*** Opening Data in this exercise ***

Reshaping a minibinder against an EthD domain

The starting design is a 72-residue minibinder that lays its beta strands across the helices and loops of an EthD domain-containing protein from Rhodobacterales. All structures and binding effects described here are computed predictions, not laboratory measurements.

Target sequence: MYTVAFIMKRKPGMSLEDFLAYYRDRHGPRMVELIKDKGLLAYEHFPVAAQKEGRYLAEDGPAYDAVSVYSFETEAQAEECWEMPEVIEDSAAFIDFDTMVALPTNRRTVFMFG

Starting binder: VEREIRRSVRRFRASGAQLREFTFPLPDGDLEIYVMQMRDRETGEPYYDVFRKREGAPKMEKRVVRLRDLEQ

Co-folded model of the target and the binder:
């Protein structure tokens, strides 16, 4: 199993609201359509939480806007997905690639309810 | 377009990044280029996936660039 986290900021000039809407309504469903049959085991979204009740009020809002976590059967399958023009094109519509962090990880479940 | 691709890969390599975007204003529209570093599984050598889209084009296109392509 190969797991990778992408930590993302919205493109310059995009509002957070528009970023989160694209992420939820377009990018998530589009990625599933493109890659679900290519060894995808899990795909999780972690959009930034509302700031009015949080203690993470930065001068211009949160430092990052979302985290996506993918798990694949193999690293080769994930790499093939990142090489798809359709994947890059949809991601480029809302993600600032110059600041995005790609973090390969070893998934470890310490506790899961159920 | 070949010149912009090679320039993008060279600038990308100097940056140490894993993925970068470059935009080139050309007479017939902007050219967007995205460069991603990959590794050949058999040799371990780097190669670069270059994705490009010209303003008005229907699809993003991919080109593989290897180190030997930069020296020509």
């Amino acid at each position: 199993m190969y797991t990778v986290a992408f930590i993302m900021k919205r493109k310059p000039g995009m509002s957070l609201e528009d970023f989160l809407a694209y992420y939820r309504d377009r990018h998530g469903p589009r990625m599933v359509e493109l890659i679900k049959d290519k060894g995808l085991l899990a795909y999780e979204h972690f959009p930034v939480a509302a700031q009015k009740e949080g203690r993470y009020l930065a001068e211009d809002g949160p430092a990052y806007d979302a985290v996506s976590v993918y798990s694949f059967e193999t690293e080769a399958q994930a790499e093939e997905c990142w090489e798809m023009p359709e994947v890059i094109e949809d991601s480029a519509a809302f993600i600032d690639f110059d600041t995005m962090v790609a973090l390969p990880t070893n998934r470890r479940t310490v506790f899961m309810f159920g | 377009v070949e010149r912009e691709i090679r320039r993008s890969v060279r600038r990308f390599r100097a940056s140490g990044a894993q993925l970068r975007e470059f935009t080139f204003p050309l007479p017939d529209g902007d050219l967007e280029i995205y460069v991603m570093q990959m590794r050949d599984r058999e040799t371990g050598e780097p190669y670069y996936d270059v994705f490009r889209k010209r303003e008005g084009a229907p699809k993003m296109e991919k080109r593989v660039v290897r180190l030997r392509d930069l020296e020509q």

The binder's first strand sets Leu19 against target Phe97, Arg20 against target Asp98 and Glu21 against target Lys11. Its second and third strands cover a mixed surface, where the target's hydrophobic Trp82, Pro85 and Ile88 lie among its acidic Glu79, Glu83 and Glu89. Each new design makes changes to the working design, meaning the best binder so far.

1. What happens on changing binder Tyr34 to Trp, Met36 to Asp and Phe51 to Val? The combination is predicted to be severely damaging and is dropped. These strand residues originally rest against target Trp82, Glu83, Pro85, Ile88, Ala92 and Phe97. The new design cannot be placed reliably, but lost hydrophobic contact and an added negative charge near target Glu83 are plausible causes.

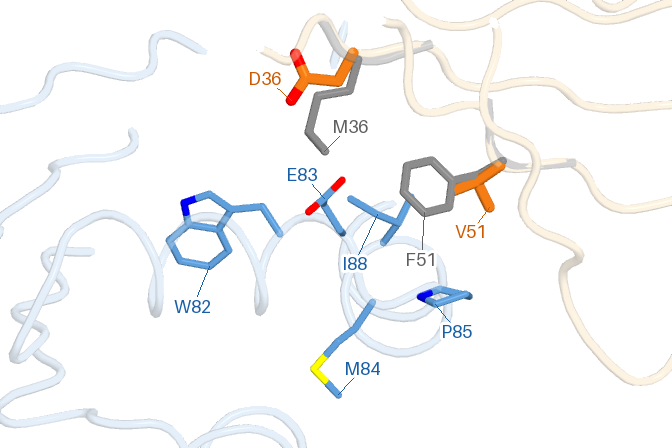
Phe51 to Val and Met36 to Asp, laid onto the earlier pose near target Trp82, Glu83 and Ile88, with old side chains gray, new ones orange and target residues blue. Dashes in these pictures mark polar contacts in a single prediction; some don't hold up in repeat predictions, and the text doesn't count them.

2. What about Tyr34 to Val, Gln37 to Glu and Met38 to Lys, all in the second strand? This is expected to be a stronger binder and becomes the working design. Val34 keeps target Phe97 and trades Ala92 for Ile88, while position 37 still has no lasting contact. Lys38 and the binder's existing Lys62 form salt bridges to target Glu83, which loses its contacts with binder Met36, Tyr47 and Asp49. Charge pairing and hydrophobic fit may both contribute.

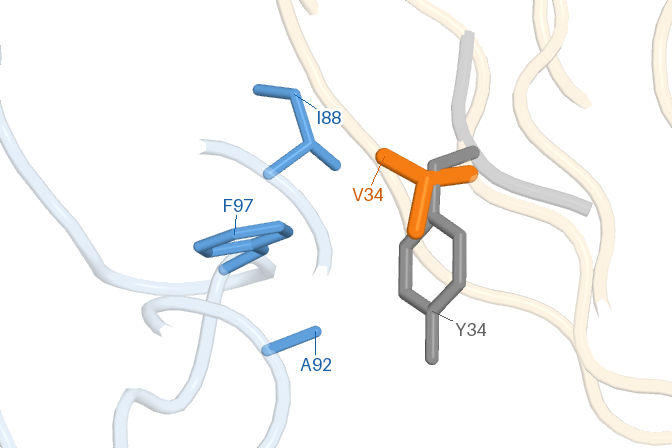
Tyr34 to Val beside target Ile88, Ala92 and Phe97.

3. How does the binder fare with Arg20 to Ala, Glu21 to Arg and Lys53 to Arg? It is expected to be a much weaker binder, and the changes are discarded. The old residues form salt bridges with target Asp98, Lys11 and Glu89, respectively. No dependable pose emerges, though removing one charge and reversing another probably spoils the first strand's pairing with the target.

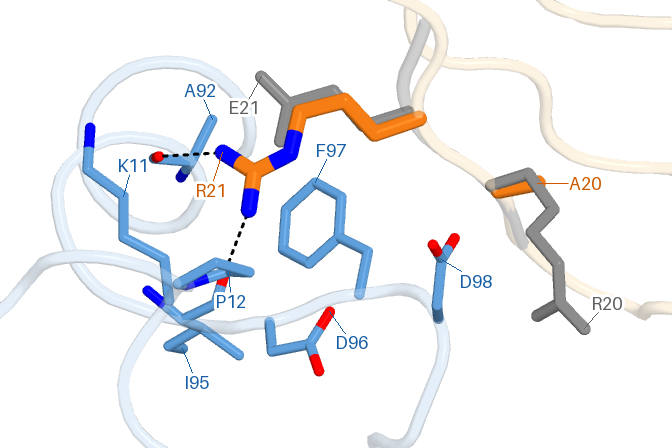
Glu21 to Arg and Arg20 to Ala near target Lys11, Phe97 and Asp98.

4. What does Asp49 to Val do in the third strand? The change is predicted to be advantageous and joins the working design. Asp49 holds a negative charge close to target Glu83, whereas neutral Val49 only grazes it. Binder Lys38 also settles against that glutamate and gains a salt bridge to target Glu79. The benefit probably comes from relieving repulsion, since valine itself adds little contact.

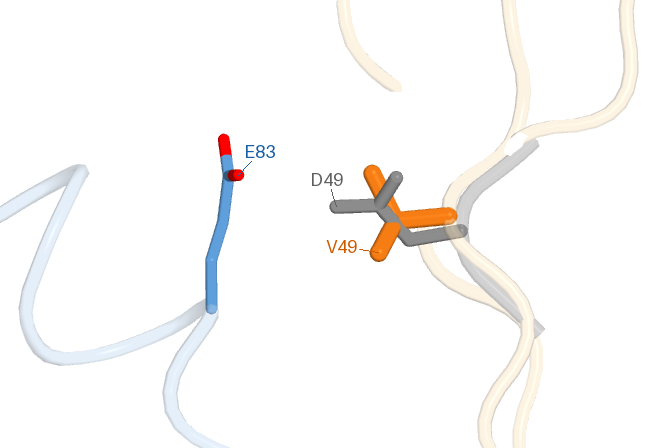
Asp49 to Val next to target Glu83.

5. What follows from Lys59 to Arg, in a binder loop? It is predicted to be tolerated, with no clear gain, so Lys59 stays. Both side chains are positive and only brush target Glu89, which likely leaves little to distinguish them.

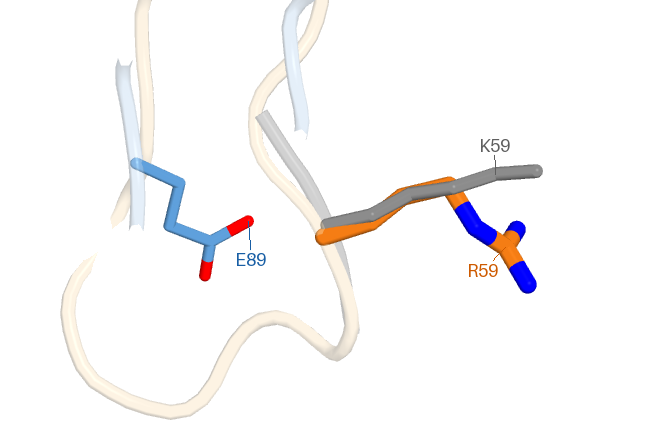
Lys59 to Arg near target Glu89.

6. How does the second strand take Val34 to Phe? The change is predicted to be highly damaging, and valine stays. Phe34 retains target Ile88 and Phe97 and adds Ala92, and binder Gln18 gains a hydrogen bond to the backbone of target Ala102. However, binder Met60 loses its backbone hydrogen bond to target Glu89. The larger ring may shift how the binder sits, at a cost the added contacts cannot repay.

*** Closing Data in this exercise ***

Exercise aim => Print an exact copy of the lines above, from the one containing "5. What follows" through the one containing "Lys59 to Arg near target Glu89.", and leave out the pictures.

Response to this exercise =>
5. What follows from Lys59 to Arg, in a binder loop? It is predicted to be tolerated, with no clear gain, so Lys59 stays. Both side chains are positive and only brush target Glu89, which likely leaves little to distinguish them.

Lys59 to Arg near target Glu89.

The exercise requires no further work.